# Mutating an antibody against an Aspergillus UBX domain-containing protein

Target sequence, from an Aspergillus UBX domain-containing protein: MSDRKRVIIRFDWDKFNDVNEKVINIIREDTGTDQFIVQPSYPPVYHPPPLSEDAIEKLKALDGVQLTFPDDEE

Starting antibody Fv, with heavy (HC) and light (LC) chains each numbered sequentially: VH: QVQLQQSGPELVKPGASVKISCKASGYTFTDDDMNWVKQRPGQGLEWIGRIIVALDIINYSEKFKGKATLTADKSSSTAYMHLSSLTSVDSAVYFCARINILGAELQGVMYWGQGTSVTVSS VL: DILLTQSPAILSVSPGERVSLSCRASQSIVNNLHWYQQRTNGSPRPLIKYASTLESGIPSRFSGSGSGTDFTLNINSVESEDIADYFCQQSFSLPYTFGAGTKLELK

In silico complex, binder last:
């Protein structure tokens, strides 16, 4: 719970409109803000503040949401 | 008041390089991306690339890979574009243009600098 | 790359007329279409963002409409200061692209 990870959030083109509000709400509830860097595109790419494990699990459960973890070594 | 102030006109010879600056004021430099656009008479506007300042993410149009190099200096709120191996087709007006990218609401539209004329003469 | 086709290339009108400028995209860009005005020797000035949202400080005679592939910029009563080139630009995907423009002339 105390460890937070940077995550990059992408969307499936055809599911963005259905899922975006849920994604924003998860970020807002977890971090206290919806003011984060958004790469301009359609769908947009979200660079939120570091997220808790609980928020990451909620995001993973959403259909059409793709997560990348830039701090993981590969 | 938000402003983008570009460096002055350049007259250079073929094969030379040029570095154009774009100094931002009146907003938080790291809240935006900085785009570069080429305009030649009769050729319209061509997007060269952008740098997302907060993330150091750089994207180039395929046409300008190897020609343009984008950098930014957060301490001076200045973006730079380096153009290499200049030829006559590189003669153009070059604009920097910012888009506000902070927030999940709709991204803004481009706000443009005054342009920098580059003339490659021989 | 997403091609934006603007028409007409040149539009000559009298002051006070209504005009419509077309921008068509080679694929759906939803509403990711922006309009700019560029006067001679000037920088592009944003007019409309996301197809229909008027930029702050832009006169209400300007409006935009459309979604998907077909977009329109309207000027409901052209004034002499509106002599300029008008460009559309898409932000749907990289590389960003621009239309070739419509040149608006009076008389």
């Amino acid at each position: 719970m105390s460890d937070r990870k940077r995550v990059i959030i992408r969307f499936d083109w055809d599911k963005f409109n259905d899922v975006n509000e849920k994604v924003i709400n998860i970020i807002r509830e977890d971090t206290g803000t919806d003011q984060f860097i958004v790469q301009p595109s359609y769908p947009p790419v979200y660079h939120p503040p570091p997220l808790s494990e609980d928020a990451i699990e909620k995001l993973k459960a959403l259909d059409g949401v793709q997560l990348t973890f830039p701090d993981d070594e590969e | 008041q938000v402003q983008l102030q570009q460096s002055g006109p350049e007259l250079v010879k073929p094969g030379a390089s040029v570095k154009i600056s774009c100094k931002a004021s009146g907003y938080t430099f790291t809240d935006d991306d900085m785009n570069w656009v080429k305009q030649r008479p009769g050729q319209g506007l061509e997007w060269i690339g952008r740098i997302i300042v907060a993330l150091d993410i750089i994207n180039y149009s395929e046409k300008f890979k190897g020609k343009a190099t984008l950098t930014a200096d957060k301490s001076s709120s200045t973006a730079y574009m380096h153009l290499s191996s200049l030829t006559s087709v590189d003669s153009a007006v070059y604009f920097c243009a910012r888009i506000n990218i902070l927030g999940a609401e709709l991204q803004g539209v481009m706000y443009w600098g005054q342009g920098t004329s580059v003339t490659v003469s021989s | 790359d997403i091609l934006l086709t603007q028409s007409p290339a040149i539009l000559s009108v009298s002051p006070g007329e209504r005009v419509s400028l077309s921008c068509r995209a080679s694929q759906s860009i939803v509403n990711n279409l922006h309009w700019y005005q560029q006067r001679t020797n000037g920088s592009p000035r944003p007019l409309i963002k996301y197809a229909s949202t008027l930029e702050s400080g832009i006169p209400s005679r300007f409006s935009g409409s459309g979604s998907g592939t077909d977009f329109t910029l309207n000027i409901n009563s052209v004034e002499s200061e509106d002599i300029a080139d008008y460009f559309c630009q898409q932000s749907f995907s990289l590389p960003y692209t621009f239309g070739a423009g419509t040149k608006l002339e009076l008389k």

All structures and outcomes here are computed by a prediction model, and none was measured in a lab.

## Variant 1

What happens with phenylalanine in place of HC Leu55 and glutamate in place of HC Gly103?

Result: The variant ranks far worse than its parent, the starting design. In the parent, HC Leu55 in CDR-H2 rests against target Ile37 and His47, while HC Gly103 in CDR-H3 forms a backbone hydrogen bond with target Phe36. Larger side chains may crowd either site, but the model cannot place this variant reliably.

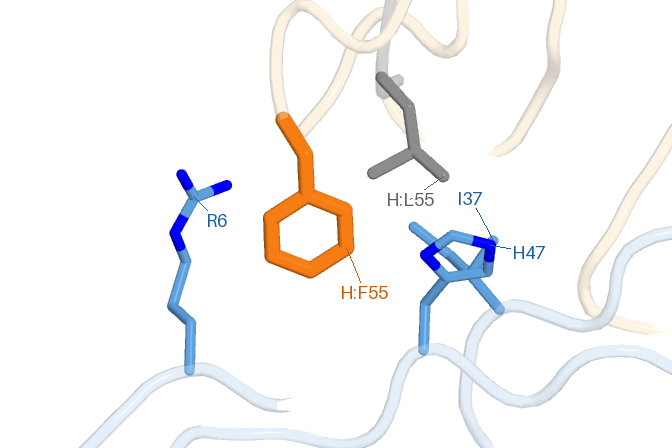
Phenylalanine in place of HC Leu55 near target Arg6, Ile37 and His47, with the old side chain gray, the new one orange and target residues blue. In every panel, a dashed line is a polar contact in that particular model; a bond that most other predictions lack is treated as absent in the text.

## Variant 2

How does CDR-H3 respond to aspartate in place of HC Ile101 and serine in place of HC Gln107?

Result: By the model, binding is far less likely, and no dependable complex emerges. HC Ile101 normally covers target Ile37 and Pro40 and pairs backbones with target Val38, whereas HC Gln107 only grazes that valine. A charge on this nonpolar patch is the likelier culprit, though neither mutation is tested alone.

■ Task instructions ■
Copy exactly the stretch of data above from the line with "All structures and" through the line with "Result: The variant", and omit all other lines.

■ Answer space ■
All structures and outcomes here are computed by a prediction model, and none was measured in a lab.

## Variant 1

What happens with phenylalanine in place of HC Leu55 and glutamate in place of HC Gly103?

Result: The variant ranks far worse than its parent, the starting design. In the parent, HC Leu55 in CDR-H2 rests against target Ile37 and His47, while HC Gly103 in CDR-H3 forms a backbone hydrogen bond with target Phe36. Larger side chains may crowd either site, but the model cannot place this variant reliably.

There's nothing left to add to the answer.